И говорится все это раненому, теряющему сознание Дубровскому.
Фабульная незавершенность романа Пушкина также определена имманентными законами жанровой фирмы. Благородный разбойник (Дубровский) всегда и везде чужой в отличие от проходимца (Чичиков). (5, 384).
«Вы разбогатели под моим начальством, каждый из вас имеет вид, с которым безопасно может пробраться в какую-нибудь отдаленную губернию и там провести остальную жизнь в честных трудах и в изобилии. Но вы все мошенники и, вероятно, не захотите оставить ваше ремесло. После сей речи, он оставил их, взяв с собой одного» (с. 196).
Так завершается стремление героя обрести новое социальное пространство. Но ему по-прежнему, согласно законам жанра, полагается пространство «большой дороги». Именно с этим пространством связаны опорные точки повествования романа: встреча с Дефоржем, последняя встреча с Марьей Кирилловной. Ролевая функция выбрасывает героя за пределы России, где он снова обречен быть чужим.

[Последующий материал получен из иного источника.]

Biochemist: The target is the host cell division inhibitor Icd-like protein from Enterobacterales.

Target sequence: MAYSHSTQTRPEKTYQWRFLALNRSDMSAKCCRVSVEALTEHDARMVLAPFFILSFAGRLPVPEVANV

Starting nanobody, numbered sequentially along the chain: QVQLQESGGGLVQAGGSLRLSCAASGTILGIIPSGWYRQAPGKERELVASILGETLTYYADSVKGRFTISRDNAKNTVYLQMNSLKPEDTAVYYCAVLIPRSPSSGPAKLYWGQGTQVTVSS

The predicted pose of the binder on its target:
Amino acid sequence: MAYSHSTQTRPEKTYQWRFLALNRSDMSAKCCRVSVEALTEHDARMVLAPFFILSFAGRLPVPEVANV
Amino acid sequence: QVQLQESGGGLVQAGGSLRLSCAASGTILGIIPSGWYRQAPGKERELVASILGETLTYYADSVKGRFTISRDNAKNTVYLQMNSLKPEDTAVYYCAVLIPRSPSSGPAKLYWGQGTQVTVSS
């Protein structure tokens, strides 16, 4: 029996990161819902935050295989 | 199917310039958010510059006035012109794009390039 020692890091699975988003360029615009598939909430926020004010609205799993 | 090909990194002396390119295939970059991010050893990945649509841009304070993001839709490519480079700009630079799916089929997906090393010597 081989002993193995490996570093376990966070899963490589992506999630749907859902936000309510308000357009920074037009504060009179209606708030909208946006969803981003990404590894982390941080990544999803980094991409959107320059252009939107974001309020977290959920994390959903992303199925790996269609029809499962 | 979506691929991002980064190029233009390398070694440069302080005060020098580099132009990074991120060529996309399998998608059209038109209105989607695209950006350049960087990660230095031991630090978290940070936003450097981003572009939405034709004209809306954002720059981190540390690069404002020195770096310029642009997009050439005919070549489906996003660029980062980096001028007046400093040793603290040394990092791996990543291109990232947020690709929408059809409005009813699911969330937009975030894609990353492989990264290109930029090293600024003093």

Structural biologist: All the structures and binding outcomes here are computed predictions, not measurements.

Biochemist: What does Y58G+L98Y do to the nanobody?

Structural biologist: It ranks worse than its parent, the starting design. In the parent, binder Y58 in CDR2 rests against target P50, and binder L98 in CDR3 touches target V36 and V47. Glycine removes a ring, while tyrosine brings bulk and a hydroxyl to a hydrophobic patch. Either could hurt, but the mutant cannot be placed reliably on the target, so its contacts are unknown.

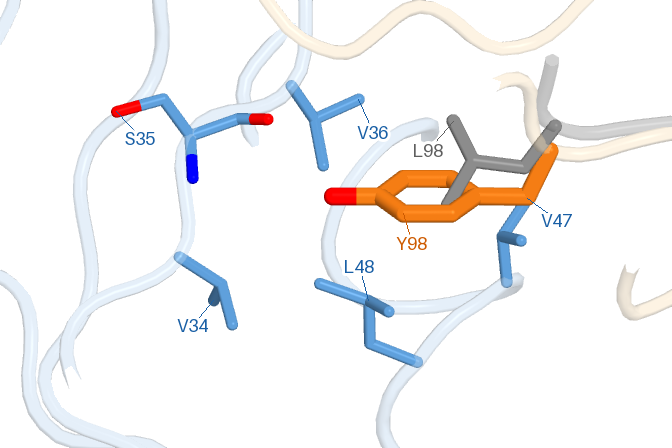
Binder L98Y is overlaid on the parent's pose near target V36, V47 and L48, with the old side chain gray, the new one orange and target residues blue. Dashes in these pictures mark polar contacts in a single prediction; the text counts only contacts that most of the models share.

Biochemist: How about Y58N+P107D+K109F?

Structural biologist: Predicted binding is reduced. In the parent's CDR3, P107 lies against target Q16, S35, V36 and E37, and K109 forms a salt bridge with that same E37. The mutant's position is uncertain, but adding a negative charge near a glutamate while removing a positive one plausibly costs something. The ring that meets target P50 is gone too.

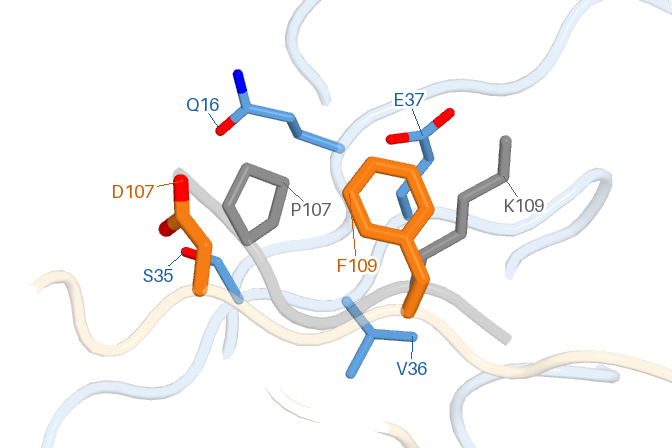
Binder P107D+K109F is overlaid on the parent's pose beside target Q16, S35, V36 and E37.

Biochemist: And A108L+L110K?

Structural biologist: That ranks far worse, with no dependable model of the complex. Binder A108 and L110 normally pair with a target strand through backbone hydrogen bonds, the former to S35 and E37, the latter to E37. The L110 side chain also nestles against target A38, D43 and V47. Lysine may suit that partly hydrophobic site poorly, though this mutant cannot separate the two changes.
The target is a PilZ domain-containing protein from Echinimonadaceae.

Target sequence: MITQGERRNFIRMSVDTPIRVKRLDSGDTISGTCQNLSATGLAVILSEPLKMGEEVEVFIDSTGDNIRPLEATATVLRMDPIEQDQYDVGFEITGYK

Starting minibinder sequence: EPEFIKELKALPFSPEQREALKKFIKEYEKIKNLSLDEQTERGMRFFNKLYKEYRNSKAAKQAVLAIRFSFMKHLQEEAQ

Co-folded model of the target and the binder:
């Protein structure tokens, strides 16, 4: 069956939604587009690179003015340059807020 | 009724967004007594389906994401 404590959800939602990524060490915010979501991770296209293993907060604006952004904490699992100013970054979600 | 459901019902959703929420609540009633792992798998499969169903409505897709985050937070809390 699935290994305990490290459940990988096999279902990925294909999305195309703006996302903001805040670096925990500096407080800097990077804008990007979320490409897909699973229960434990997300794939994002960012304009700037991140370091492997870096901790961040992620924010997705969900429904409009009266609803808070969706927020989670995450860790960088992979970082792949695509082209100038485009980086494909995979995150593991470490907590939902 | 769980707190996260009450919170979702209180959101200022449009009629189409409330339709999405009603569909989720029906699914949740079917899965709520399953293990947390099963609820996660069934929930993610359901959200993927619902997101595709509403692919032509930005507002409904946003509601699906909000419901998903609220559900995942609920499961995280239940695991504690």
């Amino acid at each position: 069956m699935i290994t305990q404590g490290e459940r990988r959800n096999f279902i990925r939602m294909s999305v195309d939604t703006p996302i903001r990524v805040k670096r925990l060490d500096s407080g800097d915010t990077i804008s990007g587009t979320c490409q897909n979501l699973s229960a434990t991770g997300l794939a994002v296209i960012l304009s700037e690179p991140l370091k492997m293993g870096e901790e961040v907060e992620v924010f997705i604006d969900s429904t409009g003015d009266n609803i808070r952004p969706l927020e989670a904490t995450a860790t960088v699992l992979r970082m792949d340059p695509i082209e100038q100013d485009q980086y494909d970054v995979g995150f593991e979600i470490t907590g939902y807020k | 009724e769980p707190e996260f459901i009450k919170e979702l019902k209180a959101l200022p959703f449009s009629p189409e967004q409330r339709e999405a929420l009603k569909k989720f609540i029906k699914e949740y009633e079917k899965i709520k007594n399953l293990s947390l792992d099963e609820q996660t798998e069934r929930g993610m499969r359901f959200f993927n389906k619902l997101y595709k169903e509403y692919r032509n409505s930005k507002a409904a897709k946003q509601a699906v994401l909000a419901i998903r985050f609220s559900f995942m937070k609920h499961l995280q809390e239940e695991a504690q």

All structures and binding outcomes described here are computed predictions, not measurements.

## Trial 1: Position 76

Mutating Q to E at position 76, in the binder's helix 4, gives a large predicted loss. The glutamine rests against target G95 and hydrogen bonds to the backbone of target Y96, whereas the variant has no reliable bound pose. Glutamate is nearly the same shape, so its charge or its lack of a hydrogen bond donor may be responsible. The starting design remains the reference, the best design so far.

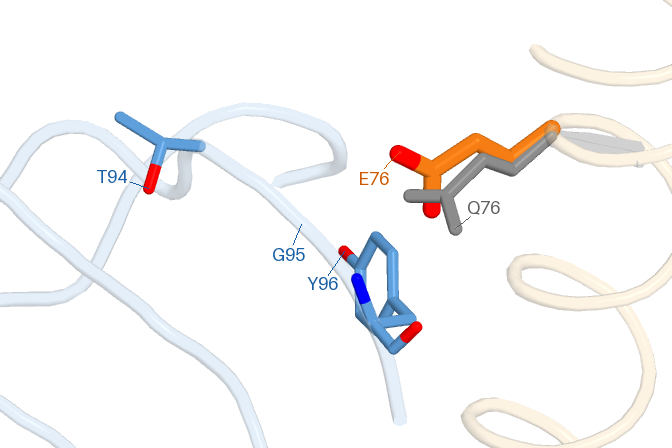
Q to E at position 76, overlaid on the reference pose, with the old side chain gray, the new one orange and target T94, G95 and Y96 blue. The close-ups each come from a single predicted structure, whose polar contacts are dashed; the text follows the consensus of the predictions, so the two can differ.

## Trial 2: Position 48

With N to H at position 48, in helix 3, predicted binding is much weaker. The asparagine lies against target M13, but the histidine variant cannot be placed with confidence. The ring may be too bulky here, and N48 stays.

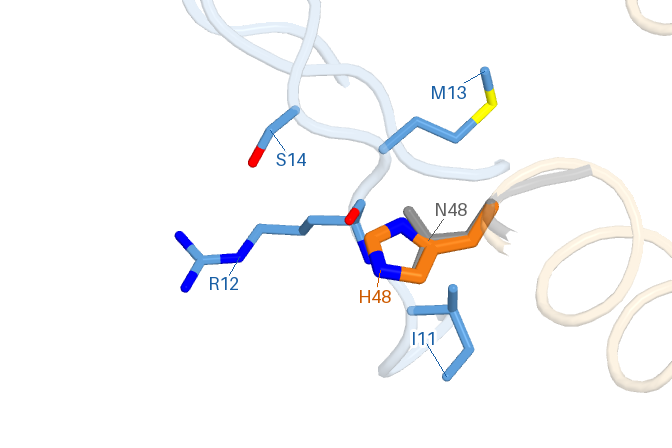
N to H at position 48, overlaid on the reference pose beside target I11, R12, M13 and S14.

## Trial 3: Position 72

Согласно современной теории романа приключенческий роман – это наивный способ переживания смысловых явлений. Реалистический роман – способ непрямой, но нуждается в первом, как бы во внутреннем усвоении. По мнению X. Ортеги -и-Гассета «это объясняет то, что казалось необъяснимым: каким образом действительность, современность может претвориться в поэтическую субстанцию. В строгом смысле слова действительность не становится поэтической и не входит в произведение искусства иначе как в том своем жесте или движении, где она вбирает в себя идеальное» (8,125). Таким образом, Пушкин следует не только внутренней усваемости жанра романа, но и, используя романтическую сюжетную схему в реалистическом контексте, рисует идеальную модель (благородное поведение), которая невозможна для реализации в неблагородное время, никак не вознаграждается и не может быть вознаграждена.